Among the entries below, find the line with "User: A phenylalanine", then quote it and each following line up to and including the line with "Co-folded model of", and nothing else.

+++ Records +++

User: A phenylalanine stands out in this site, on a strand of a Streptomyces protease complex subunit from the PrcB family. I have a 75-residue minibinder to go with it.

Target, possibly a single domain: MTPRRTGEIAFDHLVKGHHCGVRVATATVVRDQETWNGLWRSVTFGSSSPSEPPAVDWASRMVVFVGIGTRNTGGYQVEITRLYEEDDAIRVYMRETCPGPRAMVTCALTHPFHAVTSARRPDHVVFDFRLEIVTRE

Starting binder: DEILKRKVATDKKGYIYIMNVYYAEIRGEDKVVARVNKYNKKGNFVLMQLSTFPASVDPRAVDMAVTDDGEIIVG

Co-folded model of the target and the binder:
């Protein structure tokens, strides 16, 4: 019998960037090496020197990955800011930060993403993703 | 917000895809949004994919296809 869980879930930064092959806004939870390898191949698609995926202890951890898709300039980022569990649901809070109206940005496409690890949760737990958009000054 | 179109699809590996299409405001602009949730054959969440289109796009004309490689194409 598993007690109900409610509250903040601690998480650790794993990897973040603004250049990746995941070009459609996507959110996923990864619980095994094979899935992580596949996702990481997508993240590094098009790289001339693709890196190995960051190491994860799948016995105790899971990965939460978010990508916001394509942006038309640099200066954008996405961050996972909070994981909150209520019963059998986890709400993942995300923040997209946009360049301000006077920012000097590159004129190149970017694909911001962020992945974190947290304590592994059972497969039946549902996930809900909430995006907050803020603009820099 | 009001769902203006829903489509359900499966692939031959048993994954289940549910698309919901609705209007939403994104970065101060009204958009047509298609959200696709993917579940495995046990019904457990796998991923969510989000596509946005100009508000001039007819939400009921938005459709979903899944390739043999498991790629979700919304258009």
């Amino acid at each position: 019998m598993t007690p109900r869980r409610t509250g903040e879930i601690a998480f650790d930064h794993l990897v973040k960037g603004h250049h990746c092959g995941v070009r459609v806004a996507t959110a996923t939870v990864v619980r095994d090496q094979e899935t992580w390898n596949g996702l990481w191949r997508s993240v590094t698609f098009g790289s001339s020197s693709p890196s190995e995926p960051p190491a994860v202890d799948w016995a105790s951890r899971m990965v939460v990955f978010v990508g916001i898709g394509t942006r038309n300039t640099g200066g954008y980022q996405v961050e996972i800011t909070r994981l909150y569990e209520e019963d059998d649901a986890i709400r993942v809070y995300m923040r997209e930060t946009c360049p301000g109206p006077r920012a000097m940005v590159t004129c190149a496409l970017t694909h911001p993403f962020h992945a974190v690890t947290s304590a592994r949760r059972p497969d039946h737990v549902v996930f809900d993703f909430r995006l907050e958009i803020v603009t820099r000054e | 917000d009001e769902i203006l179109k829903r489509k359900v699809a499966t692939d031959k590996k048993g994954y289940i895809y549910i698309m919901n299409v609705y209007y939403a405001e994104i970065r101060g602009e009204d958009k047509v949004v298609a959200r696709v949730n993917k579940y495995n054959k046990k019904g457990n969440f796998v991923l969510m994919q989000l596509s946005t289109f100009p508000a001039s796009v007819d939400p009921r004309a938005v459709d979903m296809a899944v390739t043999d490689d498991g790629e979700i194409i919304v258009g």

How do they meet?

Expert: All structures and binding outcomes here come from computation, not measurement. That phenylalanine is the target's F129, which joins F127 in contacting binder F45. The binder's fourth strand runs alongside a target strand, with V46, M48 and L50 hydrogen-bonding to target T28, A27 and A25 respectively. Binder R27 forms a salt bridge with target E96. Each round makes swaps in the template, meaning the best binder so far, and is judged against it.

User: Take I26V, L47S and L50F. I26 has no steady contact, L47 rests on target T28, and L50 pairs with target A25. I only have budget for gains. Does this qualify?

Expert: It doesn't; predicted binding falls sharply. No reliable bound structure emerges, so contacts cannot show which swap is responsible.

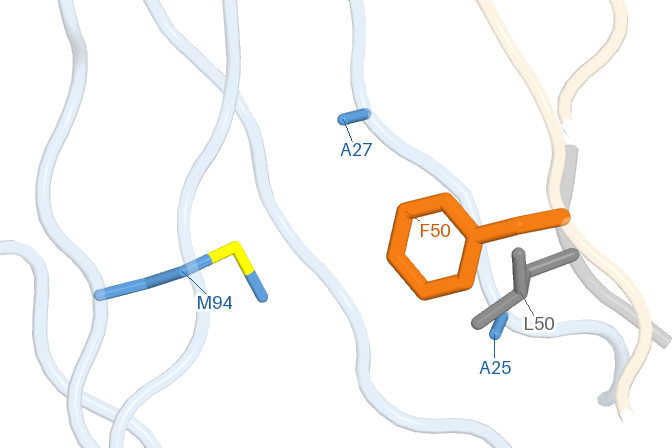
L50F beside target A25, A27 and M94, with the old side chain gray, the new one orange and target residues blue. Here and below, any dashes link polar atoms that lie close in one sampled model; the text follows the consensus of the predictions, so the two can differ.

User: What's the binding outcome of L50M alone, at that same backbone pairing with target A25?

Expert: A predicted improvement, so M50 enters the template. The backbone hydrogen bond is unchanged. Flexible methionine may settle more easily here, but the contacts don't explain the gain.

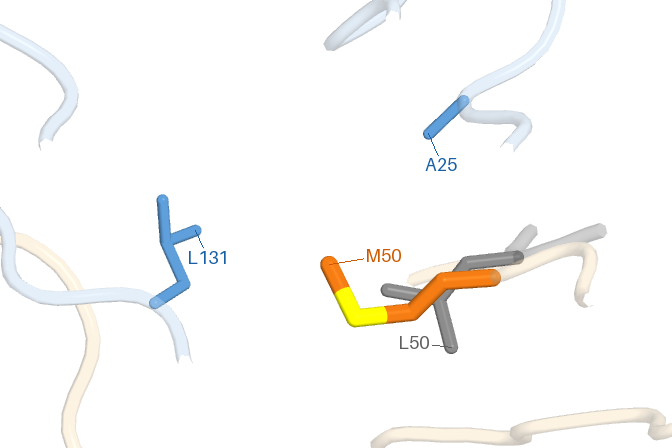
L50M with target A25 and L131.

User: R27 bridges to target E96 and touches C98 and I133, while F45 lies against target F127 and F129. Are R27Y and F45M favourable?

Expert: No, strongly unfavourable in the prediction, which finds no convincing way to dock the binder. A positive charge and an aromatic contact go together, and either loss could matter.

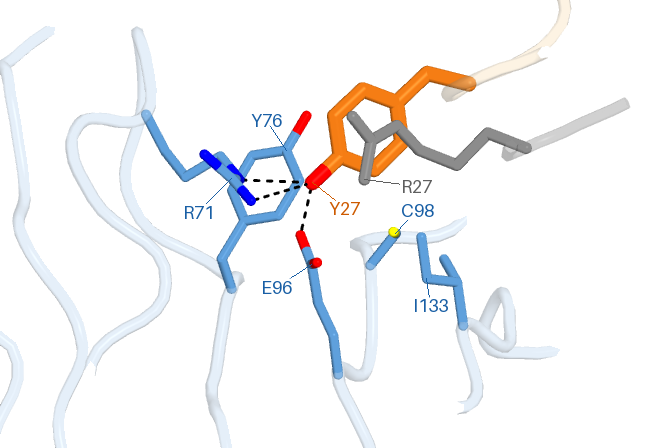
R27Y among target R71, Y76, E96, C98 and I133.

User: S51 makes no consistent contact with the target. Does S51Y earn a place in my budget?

+++
+++ Records +++

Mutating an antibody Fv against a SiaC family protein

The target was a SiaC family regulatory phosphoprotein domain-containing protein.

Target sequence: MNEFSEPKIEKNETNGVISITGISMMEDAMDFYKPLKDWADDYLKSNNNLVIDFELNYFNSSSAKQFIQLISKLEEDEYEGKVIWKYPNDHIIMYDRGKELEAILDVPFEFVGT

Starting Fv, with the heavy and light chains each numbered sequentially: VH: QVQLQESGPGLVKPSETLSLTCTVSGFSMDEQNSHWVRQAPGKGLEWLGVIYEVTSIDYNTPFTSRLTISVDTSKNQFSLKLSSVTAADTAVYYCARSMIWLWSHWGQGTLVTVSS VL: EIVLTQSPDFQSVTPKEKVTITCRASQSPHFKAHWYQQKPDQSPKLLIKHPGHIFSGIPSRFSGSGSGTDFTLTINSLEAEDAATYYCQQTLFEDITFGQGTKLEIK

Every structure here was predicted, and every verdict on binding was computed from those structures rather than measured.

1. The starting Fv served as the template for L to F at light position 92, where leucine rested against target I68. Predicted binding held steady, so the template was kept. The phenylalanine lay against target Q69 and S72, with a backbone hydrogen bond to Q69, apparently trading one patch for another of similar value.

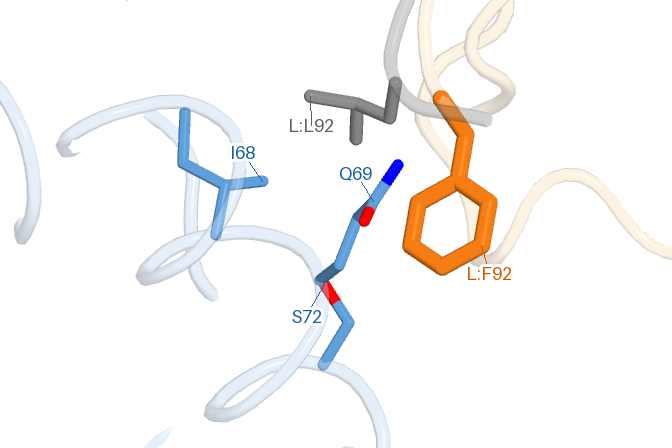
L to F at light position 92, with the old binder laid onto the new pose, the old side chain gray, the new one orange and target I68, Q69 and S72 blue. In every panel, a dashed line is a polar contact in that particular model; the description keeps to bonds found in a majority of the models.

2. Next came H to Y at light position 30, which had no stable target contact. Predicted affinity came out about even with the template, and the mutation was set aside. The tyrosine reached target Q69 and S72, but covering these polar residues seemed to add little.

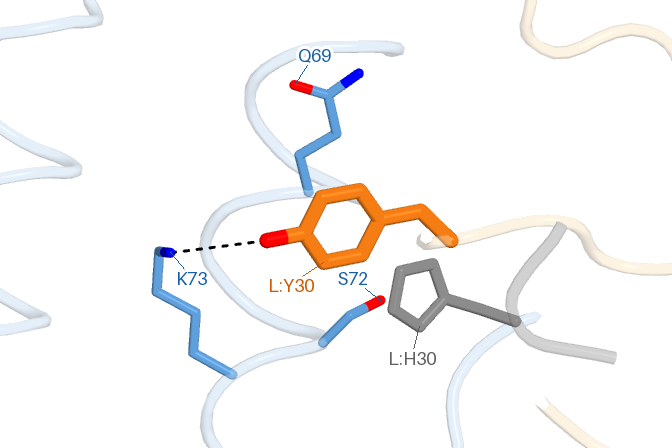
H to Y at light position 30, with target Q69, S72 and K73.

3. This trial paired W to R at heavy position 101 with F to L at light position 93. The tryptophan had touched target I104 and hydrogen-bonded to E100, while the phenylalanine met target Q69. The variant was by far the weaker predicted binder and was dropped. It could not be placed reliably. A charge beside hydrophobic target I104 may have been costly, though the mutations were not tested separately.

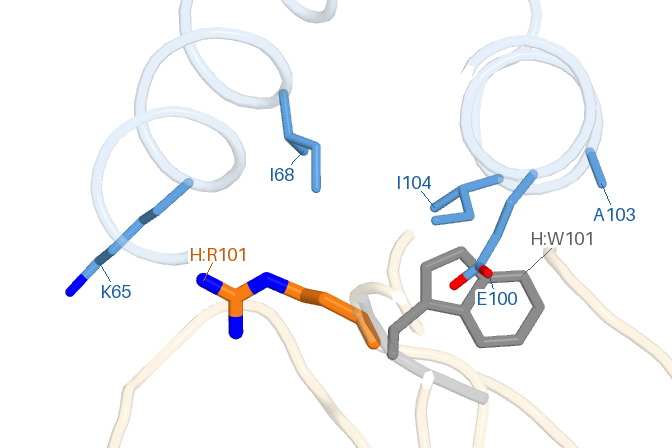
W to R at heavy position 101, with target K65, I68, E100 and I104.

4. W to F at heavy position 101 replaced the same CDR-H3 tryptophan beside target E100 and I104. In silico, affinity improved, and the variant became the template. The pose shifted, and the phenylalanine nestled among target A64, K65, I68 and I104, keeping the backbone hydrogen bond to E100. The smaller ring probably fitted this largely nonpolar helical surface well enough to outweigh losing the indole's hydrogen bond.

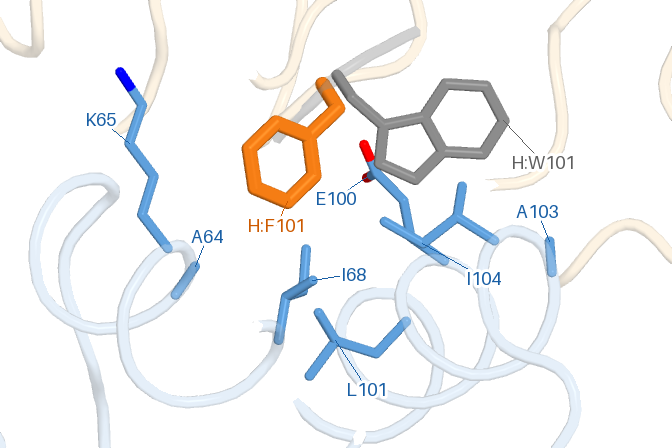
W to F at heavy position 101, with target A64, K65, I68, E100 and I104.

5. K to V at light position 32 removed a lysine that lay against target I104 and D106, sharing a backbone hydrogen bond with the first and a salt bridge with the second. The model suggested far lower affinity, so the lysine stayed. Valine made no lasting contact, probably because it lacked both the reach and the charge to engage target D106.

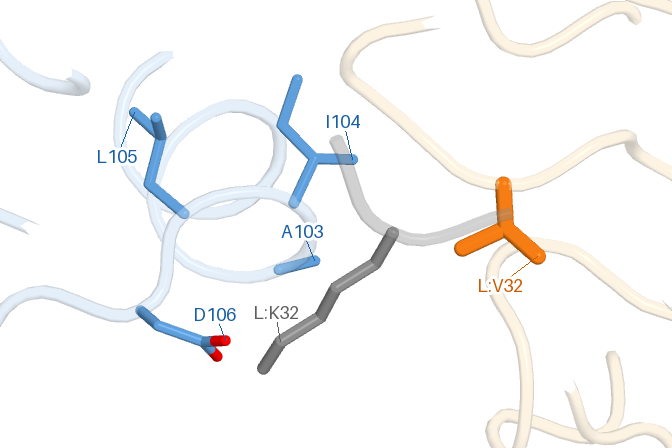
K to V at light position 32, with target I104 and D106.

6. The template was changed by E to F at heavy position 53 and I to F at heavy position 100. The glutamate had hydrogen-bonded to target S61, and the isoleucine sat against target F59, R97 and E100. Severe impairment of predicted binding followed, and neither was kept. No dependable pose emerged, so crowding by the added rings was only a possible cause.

+++

**Response for this exercise:**
User: A phenylalanine stands out in this site, on a strand of a Streptomyces protease complex subunit from the PrcB family. I have a 75-residue minibinder to go with it.

Target, possibly a single domain: MTPRRTGEIAFDHLVKGHHCGVRVATATVVRDQETWNGLWRSVTFGSSSPSEPPAVDWASRMVVFVGIGTRNTGGYQVEITRLYEEDDAIRVYMRETCPGPRAMVTCALTHPFHAVTSARRPDHVVFDFRLEIVTRE

Starting binder: DEILKRKVATDKKGYIYIMNVYYAEIRGEDKVVARVNKYNKKGNFVLMQLSTFPASVDPRAVDMAVTDDGEIIVG

Co-folded model of the target and the binder:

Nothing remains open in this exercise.